Thompson played 10 seasons in the NFL that included his rookie year with the 1940 Pittsburgh Steelers before leading the Eagles from 1941 to 1950. In all, he passed for more than 10,000 yards and threw 91 touchdowns. His finest season came during the Eagles ’48 championship season when he threw a career-high 25 TDs and led the NFL in passing.
Adverse weather conditions that included heavy snowfall at Philadelphia’s Shibe Park impeded Thompson’s ability to continue his prolific throwing during the championship game played on December 19, 1948.
The day almost started on a great note. On the Eagles’ first offensive possession, Thompson hooked up with end Jack Ferrante on a 65-yard pass play. Not immediately apparent was a game official’s white flag that lay camouflaged on the snow-covered field. Ferrante was called for offsides and the play was nullified. From that point forward, Thompson managed to complete just 2 of 7 passes and was picked off twice. But, it was his running that helped fuel the Eagles victory. He ran 11 times for 50 yards on the day and had a crucial run for a first down in the fourth quarter that set up the game’s only score, a 5-yard run by Hall of Fame halfback Steve Van Buren.
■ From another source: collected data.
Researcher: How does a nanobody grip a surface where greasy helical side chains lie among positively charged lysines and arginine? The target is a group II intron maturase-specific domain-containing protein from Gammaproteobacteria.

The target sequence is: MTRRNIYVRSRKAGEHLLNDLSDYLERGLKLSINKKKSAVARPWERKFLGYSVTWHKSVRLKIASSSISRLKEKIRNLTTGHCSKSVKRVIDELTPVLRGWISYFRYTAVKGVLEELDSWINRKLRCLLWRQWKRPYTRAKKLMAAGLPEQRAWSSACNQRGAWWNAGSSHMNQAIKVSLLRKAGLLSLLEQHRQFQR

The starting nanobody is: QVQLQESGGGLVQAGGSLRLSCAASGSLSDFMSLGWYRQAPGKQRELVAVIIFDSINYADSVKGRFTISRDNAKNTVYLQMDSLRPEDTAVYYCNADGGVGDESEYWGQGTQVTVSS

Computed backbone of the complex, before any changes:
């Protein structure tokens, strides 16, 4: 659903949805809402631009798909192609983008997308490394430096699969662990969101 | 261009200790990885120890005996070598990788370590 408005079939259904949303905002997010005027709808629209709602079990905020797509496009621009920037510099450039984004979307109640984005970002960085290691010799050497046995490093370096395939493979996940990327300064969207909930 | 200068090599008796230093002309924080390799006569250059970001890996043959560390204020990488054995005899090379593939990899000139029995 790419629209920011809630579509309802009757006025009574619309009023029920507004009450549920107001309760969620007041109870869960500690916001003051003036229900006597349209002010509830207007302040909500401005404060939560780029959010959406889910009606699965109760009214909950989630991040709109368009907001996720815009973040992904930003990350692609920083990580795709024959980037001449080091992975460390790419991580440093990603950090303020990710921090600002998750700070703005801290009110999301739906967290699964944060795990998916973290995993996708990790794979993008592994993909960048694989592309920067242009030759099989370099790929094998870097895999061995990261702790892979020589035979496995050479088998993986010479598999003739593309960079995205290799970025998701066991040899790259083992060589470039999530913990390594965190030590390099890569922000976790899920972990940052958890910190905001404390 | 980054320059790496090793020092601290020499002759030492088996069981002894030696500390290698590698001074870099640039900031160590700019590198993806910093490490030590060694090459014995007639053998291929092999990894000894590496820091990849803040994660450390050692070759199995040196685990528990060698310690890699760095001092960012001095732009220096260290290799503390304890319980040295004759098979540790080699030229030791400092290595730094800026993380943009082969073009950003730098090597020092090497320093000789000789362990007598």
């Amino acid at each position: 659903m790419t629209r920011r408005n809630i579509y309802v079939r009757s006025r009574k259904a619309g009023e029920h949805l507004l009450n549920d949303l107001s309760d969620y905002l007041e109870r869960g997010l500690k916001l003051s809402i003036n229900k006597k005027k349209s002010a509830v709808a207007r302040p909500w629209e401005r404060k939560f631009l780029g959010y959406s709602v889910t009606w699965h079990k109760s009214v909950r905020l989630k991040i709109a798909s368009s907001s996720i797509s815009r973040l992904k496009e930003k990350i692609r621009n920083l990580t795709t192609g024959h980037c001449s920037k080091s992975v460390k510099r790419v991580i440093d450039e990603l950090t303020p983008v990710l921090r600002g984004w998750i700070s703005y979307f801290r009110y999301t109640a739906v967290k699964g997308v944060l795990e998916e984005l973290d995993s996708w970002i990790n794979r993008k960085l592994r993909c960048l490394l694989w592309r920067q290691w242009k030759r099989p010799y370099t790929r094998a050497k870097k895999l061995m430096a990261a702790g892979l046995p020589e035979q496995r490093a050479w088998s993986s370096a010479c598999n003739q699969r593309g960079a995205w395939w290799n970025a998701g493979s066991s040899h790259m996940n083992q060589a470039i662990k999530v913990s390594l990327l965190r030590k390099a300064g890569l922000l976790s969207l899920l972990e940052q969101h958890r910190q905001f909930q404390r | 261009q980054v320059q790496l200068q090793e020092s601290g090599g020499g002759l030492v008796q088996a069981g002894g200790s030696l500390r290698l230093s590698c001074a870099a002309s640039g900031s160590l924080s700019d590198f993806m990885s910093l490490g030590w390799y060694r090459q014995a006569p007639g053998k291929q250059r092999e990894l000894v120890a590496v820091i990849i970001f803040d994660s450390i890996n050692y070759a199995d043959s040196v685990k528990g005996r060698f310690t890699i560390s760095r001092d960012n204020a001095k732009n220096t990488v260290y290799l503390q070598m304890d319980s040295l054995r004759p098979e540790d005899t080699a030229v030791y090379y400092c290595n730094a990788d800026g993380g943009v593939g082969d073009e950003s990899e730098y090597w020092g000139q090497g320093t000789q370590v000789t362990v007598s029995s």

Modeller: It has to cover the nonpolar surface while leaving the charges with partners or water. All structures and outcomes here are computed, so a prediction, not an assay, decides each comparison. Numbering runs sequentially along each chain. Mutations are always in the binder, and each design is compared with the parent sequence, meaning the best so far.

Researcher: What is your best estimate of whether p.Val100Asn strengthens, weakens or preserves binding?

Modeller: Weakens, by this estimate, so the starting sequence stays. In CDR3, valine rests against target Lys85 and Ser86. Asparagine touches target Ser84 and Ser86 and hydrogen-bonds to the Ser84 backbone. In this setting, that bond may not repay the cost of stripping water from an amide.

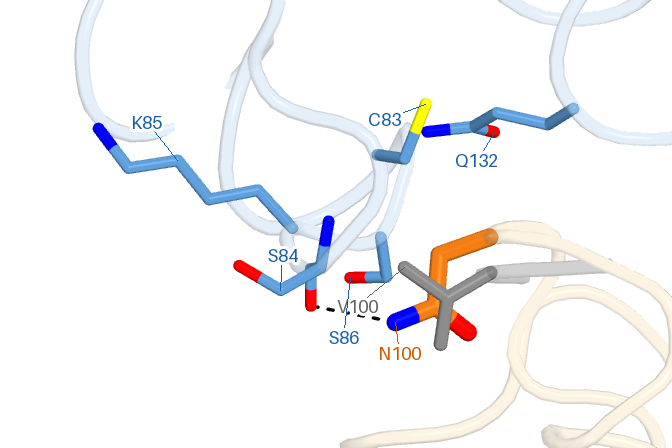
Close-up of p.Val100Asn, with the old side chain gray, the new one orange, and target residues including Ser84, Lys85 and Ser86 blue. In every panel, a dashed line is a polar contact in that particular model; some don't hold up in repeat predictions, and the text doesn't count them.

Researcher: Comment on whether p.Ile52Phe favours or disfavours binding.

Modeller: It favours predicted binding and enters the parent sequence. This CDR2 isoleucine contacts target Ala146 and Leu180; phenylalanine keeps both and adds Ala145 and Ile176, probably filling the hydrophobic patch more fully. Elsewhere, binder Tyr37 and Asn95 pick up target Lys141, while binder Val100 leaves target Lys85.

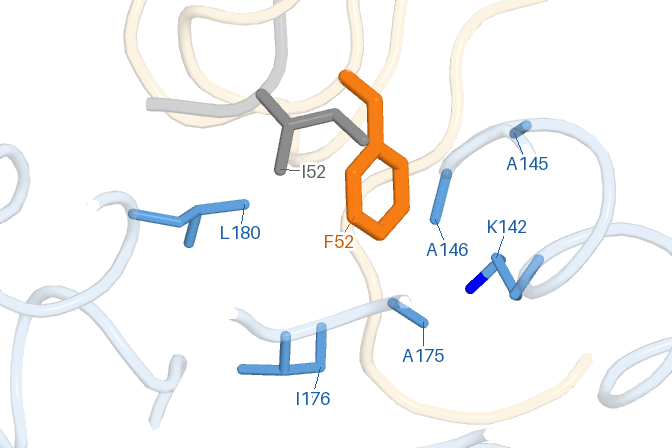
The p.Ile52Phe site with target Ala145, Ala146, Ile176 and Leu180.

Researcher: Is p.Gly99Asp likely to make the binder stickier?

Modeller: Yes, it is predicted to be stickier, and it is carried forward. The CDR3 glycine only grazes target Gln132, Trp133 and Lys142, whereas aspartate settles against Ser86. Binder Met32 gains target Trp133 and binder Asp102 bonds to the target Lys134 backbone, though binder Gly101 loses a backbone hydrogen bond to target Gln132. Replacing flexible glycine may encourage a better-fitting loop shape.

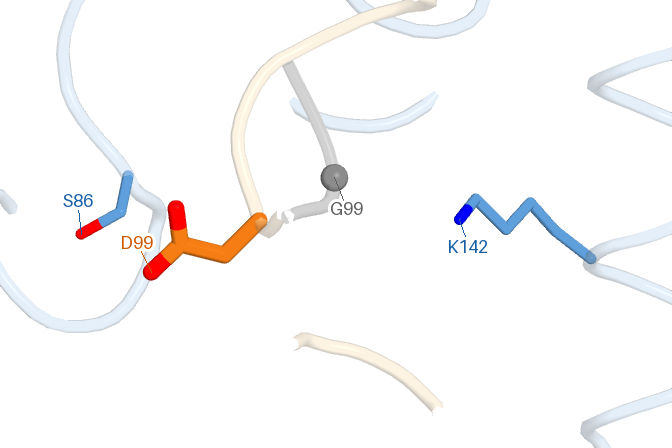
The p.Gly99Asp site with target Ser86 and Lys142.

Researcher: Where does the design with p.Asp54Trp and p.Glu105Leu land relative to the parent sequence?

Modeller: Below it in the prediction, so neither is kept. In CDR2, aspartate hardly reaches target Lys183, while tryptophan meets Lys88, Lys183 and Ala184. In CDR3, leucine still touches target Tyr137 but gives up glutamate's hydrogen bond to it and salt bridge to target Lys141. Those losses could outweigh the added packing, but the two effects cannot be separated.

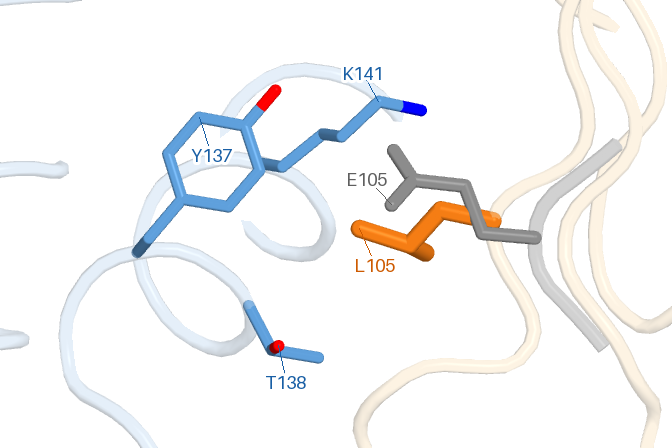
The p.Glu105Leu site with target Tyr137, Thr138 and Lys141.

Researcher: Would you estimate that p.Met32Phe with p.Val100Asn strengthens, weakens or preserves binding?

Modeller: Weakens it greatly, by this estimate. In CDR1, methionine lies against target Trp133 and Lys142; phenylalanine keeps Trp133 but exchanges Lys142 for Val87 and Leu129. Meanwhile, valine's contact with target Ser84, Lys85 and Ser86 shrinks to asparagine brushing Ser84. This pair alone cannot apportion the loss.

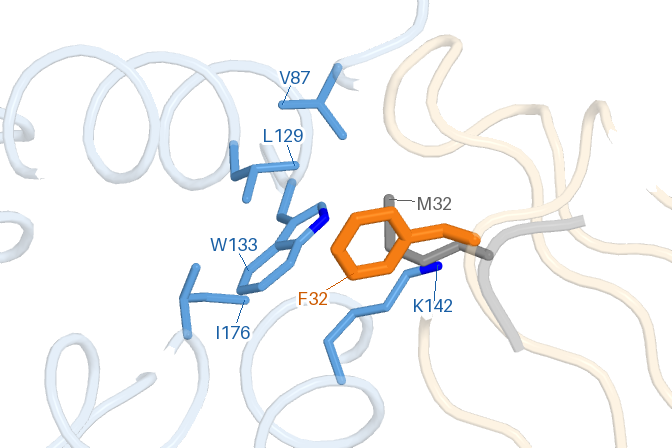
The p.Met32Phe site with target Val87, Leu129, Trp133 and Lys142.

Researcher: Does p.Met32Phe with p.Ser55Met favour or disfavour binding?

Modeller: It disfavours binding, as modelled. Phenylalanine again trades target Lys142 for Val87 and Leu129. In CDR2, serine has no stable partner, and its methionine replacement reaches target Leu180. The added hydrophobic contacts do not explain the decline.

“Thompson was the key. He called almost every play on his own, and called ‘em right,” commented Eagles coach Earle (Greasy) Neale after the game. “He ran hard and handled the team without flaw.”
The following season, Thompson again led the Eagles to the title game and, like the year before, faced less than ideal weather conditions. A torrential rainstorm dumped three inches of rain in Los Angeles on the day before the game. So, the Eagles relied on their running attack as Van Buren racked up 196 yards rushing on the Coliseum’s muddy turf.
But, it was Thompson’s passing on one particular drive in the second quarter that proved to be all the Eagles needed. He guided Philadelphia on a 63-yard scoring drive that included key completions to Ferrante, capped by a pinpoint pass that hit Hall of Fame end Pete Pihos at the 15-yard-line. Pihos then found open room to the end zone for a 31-yard touchdown play to put Philly on the scoreboard first. The Eagles added another score on the return of a blocked punt to seal its second consecutive NFL title with a 14-0 shutout over the Rams in Los Angeles.